How to Prepare and How to Receive
What you will need to have set out in advance at home is some bread and some wine or grape juice. If you wish to bake from Grace’s communion bread recipe, it can be found on p. 11 of the newsletter, but any ordinary bread will do. Please use elements that are familiar to you from receiving Communion in the past and will not compromise your sense of reverence around the sacrament
Wait to eat and drink until I have spoken the Words of Institution and we have prayed the Lord’s Prayer. (Do not think of these words as magic words going through your radio or computer, but simply Christ’s own words of promise declared to you with a “bigger microphone.”) We will all receive together simultaneously, first the bread, then the cup, when I say “Given for you” and “Shed for you.” If you have others in your household you would like to repeat these words to and serve, you may do so.
After worship has ended, if you have extra bread and wine from your “altar,” I recommend you consume it. This is a normal practice in many congregations and it seems more fitting in this situation than the alternative of returning it to the earth, e.g. to a tree in your yard.
Finally, I would ask that you only participate live during the service proper and not in conjunction with a recording later (though available on Facebook or YouTube). Ours is a predicament of space and we have no need to impose further degrees of separation in time.
As long as we are confined to our homes (at least through May 26th now) on the Lord’s Day, we will observe a once-a-month pattern for Communion. The next “Communion Sunday” would be May 24 (7th Sunday of Easter; 9am Summer Schedule), when our Gospel includes this prayer of Jesus for his disciples: “Holy Father, protect them in your name that you have given me, so that they may be one, as we are one” (John 17:11).
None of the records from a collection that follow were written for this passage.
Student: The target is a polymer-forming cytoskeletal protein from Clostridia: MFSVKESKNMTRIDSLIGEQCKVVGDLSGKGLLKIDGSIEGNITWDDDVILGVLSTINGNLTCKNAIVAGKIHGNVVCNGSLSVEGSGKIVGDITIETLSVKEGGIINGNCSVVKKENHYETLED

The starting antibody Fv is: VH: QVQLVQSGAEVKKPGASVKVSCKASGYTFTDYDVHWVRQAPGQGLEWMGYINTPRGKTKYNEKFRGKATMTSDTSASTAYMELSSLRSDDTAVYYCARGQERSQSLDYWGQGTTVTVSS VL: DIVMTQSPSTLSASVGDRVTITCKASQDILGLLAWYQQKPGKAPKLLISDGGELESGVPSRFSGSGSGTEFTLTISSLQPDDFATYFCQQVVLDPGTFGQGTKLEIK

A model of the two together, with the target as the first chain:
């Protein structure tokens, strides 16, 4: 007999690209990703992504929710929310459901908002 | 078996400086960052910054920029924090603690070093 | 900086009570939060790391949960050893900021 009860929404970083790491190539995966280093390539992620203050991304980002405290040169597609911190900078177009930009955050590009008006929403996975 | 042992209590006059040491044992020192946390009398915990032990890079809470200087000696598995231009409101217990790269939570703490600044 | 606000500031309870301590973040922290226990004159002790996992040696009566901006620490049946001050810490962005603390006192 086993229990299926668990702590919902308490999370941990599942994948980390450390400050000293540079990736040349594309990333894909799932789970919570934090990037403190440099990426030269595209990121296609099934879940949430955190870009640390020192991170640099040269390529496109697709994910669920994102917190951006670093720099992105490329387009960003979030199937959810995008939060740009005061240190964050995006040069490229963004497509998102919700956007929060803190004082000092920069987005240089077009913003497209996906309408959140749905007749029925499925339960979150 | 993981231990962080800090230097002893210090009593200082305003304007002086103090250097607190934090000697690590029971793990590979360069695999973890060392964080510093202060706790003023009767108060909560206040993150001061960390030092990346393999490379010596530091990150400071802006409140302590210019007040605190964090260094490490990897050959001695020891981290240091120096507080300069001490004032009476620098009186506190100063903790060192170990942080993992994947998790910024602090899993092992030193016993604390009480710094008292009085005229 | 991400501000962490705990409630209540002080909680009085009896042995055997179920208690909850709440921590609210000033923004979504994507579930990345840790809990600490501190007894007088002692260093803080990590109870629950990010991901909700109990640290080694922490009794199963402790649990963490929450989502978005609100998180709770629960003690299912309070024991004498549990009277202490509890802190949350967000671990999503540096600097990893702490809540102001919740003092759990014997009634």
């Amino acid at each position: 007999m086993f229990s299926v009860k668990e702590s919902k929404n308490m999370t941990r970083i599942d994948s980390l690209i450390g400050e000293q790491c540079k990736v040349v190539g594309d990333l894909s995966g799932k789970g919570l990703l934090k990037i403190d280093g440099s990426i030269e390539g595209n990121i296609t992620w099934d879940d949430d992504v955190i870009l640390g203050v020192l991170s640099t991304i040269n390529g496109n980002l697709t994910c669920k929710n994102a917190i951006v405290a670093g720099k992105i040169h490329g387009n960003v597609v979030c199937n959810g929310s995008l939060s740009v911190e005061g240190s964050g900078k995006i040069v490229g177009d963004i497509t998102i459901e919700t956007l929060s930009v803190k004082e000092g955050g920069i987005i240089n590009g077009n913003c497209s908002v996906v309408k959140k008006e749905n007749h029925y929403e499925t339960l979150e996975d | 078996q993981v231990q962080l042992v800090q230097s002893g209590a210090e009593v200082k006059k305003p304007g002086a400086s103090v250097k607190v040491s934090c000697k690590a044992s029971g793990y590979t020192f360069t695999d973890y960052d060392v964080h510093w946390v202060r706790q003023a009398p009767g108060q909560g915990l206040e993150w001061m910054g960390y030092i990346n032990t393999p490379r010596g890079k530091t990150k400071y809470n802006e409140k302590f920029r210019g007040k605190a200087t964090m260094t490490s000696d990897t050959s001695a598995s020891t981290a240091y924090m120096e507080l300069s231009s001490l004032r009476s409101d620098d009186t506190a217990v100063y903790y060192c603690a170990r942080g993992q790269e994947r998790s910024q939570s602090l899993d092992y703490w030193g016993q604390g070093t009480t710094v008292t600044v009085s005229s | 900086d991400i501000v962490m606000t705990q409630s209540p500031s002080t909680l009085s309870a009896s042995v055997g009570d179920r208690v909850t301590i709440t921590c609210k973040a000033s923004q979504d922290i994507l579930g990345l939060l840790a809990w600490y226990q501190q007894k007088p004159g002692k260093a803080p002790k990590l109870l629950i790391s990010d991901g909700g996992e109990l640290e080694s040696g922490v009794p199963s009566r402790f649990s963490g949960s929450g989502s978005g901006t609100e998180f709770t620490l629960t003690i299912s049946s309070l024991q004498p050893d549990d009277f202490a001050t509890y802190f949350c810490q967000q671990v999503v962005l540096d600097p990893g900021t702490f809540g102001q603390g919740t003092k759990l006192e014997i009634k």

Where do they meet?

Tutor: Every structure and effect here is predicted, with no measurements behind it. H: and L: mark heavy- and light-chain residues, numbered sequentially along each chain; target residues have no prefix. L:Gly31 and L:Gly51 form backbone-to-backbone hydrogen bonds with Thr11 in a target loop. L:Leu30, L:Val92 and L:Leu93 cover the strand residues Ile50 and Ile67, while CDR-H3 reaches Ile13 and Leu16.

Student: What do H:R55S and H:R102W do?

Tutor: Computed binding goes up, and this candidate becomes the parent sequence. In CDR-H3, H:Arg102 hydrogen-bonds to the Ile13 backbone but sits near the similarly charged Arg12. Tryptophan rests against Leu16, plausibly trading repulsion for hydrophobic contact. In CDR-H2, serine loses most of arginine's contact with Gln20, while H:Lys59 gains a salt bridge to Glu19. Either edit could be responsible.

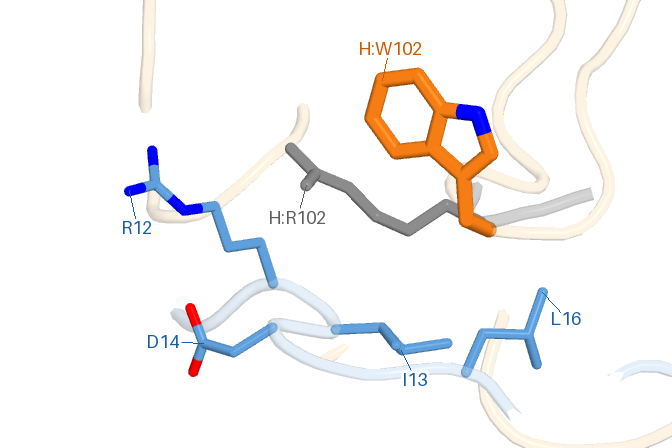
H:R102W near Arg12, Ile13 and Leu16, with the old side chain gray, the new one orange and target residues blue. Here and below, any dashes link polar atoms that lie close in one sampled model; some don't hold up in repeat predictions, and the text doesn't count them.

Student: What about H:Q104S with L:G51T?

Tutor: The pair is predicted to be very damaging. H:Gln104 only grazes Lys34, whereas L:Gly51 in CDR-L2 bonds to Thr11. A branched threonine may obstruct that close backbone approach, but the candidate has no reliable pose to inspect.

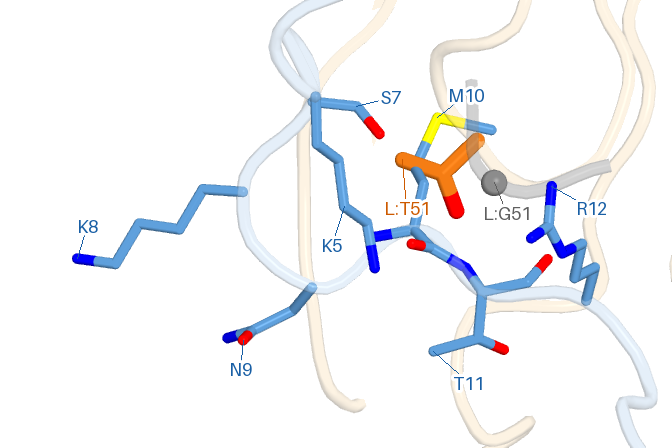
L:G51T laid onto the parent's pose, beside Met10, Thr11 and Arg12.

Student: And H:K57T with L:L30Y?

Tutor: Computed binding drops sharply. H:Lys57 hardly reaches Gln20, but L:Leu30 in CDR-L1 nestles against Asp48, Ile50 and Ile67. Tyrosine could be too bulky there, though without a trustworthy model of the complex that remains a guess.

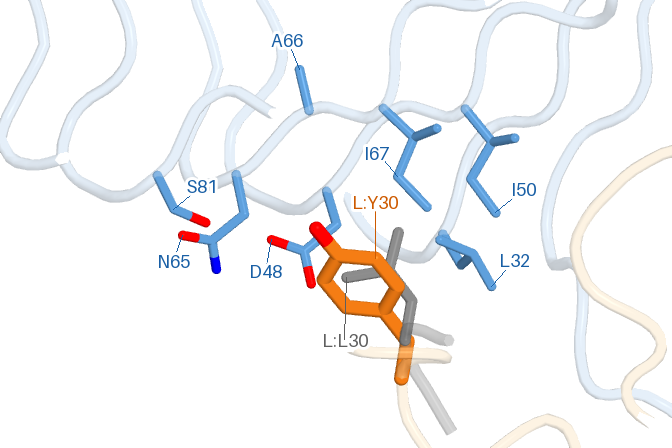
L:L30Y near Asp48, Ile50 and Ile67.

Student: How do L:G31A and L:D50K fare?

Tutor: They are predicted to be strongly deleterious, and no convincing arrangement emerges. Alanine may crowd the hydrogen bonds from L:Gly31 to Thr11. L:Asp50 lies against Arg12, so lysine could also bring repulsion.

Is This Real or Just “Virtual” Communion?
Finally, I am aware that some in the wider conversation in the ELCA at this time have referred to the practice I have described, sometimes pejoratively, as “virtual” Communion. Let’s not call it that. Where God’s Word is present together with the physical eating and drinking, we truly have Christ and the forgiveness of sins.
At the same time, I expect that in sharing the sacrament while not all physically together, we will feel both unified by the Spirit and painfully absent from one another. This paradox of presence and absence is always part of the experience of the Supper—we have Christ and yet long more deeply to see him face-to-face. Now we will taste that same paradox in terms of the church, the body of Christ.
Our physical presence to one another in the Lord’s supper is important, but this is an extreme situation calling for an extraordinary means of reception. After this time of isolating has mercifully come to an end, so too will celebrating Communion via the internet or airwaves.
For now, however, what must be proclaimed is the compassion of God for the hungry and thirsty. And what does God do for God’s people in the desert? Does he mandate for them a continual fast, until they can arrive at the land of promise? No. The simple truth is He feeds them.
Pastor Mark Williamson
The Rev. Mark Williamson was formerly on the roster of the Metropolitan Chicago Synod and a member of the board of Let’s Talk. He now serves as pastor of Grace Lutheran Church in Dodgeville, WI.